Across the entries below, count the lines that contain the word "complex" and reply with that number only.

:: Stored data entries ::
==============================
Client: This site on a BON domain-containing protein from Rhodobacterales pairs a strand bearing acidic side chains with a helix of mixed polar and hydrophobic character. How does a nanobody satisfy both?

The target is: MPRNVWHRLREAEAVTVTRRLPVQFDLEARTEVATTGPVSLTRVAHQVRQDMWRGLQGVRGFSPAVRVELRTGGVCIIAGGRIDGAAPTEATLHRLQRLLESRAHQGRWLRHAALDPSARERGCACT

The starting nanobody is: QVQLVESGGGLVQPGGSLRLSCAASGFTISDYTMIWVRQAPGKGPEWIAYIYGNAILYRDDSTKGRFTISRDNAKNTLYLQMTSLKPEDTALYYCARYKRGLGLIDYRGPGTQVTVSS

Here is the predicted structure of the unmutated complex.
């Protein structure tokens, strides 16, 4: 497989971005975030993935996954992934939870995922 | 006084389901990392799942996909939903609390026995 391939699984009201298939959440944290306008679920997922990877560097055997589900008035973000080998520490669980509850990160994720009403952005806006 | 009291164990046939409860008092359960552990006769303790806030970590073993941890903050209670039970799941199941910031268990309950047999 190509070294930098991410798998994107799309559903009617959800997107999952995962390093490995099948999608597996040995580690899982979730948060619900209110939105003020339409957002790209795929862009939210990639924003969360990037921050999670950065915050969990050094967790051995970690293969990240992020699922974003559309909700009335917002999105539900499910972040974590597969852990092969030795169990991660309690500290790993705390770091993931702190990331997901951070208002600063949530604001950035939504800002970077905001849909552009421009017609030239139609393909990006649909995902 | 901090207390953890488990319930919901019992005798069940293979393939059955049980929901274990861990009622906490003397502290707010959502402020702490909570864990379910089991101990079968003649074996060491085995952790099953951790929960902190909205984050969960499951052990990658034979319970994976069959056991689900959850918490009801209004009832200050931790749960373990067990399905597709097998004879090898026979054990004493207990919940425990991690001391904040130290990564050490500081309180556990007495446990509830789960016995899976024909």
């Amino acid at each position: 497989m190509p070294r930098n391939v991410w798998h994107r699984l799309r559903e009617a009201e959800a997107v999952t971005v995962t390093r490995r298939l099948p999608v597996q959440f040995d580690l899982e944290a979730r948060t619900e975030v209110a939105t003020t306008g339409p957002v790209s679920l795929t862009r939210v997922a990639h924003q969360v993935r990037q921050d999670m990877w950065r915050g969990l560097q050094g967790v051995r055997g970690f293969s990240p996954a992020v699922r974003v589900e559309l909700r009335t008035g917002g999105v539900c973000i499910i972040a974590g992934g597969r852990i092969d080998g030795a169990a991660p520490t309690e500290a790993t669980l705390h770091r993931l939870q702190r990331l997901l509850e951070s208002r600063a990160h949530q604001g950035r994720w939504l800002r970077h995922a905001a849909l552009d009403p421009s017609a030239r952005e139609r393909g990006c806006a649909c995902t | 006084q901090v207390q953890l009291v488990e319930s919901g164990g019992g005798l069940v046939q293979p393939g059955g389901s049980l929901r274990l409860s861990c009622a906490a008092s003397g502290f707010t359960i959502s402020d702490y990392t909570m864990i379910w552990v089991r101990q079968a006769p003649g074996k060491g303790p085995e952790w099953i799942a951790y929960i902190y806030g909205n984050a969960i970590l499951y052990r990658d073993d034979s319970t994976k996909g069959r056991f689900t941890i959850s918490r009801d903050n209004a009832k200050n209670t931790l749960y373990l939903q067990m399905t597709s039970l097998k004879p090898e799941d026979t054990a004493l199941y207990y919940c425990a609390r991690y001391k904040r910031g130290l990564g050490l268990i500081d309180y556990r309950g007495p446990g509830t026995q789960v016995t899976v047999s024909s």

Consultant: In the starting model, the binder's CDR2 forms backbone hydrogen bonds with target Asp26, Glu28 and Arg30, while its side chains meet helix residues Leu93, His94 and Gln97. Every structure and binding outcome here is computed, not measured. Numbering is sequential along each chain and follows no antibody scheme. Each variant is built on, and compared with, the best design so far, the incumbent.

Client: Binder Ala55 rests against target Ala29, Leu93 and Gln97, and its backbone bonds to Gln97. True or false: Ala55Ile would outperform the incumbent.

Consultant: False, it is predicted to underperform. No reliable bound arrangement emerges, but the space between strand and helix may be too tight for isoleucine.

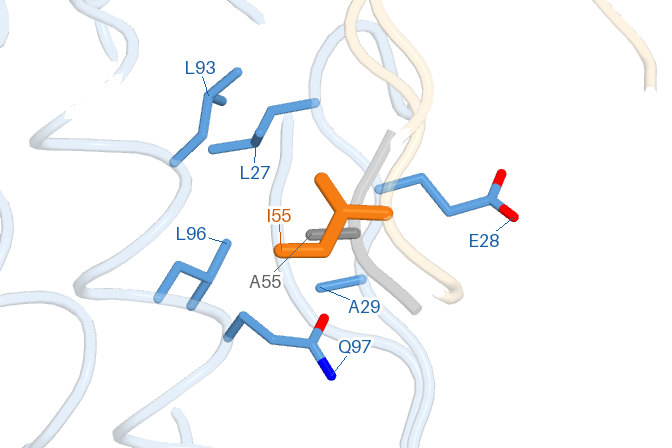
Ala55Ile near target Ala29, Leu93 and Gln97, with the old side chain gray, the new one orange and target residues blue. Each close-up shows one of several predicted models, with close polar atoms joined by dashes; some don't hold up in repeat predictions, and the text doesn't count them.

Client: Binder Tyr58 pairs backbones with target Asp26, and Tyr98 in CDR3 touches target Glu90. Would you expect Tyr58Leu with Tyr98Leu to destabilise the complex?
==============================
:: EXERCISE RESPONSE ::
2